[box cover]

Hell Up In Harlem

At the end of Black Caesar (1973), gangster Tommy Gibbs (Fred Williamson) is beaten to death by a gang of homeless miscreants, seemingly killing the possibility of a sequel. But when the picture was a heavy grosser for its company AIP, a dead main character was not going to get in the way of a quick buck. Rehiring director Larry Cohen and star Williamson from Caesar, the sequel had a tough road ahead, as both had other projects going — Cohen was directing It's Alive, and Williamson was in California working on That Man Bolt, and shortly had to leave to shoot a film in Europe. With a studio impatient to make money, only weekends available for shooting, and Williamson stuck for the majority of the shooting schedule in L.A. (for a picture mostly set in New York), one could then say that 1973's Hell Up in Harlem is a good movie — under the circumstances. The opening sequence, which tries to make the end of Caesar sequel-able, has admirable energy: Gibbs tries to dodge the cops that set him up, yet is stuck running around New York with a bullet in his belly trying to find safe harbor.
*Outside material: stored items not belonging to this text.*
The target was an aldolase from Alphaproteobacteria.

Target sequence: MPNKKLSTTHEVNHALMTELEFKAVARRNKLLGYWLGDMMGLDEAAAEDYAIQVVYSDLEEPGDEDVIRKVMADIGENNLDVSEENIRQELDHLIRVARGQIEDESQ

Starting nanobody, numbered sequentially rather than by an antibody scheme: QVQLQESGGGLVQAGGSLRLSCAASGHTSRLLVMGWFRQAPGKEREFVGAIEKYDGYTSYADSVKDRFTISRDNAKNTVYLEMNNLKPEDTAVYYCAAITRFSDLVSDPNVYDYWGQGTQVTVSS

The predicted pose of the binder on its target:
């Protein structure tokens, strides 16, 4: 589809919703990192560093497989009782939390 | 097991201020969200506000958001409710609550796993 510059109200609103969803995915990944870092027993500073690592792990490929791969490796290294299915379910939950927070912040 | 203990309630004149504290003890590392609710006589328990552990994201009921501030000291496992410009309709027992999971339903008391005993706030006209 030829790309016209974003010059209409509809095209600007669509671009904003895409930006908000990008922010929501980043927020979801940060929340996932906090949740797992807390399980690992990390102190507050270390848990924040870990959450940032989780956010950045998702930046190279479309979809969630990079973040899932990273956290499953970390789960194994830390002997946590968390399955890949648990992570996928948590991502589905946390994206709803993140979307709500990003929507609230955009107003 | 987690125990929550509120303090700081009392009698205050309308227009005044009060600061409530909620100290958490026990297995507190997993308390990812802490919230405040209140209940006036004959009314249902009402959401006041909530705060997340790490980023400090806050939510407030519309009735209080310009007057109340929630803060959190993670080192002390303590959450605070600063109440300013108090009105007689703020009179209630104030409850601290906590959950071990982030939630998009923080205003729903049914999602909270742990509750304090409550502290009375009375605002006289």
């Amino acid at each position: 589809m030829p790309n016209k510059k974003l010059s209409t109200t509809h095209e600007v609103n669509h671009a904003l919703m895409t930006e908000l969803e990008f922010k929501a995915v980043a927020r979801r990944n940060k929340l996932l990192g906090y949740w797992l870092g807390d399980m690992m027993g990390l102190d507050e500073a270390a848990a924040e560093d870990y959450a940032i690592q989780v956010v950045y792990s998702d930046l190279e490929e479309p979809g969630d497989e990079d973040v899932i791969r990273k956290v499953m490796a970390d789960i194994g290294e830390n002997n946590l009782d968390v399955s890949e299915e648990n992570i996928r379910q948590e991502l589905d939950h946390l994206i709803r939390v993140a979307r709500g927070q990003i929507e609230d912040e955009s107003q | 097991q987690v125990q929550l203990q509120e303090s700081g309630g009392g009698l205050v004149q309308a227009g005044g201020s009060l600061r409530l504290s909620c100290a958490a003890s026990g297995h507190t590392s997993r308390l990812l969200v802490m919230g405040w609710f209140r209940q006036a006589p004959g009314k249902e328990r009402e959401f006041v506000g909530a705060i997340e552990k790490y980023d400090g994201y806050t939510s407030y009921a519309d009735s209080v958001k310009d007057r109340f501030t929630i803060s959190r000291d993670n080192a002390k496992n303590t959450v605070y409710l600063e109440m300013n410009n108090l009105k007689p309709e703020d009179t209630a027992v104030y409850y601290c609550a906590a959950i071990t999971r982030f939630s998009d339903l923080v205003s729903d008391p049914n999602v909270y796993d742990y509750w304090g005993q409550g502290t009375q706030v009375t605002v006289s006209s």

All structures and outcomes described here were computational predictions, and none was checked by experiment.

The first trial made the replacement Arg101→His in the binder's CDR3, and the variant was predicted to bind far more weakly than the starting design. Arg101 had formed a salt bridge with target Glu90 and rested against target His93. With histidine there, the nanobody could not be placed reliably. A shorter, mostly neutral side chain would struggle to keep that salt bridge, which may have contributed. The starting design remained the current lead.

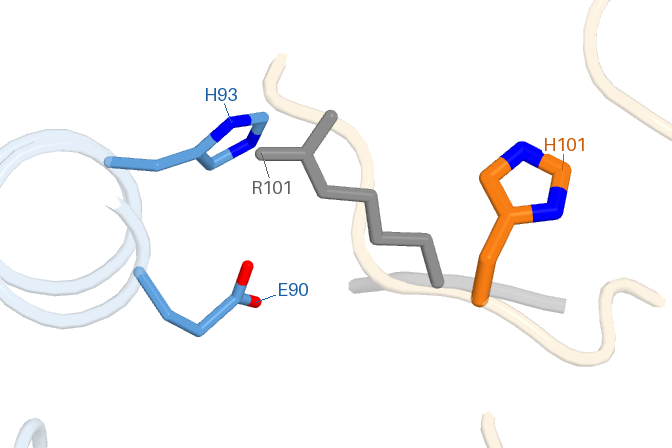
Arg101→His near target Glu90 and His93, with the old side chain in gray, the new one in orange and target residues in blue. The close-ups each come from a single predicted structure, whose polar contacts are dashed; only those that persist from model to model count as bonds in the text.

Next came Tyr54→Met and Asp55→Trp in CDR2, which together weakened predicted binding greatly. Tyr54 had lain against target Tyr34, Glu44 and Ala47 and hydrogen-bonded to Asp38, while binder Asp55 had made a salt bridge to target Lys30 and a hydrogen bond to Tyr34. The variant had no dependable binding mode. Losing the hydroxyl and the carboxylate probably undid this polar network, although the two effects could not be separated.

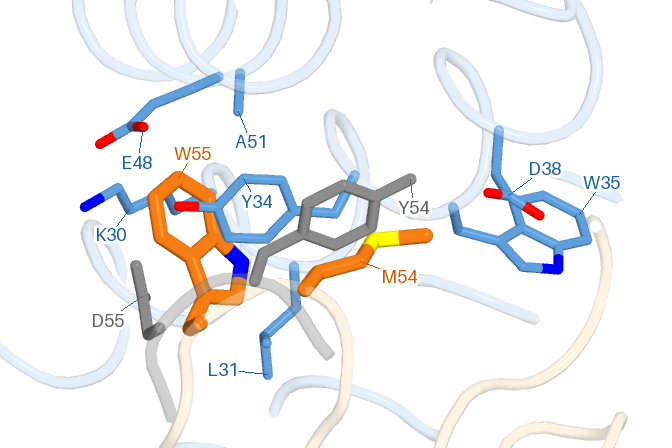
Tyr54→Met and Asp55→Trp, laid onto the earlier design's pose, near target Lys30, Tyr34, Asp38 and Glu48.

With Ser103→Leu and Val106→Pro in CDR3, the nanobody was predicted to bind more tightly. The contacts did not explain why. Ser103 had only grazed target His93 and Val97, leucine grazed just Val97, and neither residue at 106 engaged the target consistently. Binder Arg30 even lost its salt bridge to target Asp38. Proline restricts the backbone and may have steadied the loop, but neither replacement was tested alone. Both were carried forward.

There is urgency to this, carrying the film through its first half-hour, where Gibbs gets his revenge. But by the middle, when Gibbs' father (Julius Harris) takes the center stage after becoming the big boss (to cover Williamson's absence from the locations), the movie feels more and more like it was made up on the spot — an episode of grown men playing cops and robbers. As Hell up in Harlem is a sequel without purpose (it's not like there's any unanswered questions from the first film), there's no dramatic arc to the film, which amounts to Gibbs trying to get out of the racket but getting pulled back in by a corrupt D.A. (Gerald Gordon). That said, Cohen and Williamson handle it well under the circumstances. MGM's DVD presents the film in anamorphic widescreen (1.85:1) with audio in DD 2.0 mono. The extras are solid, featuring a candid audio commentary by director Cohen, the theatrical trailer, and teaser trailer. Keep-case.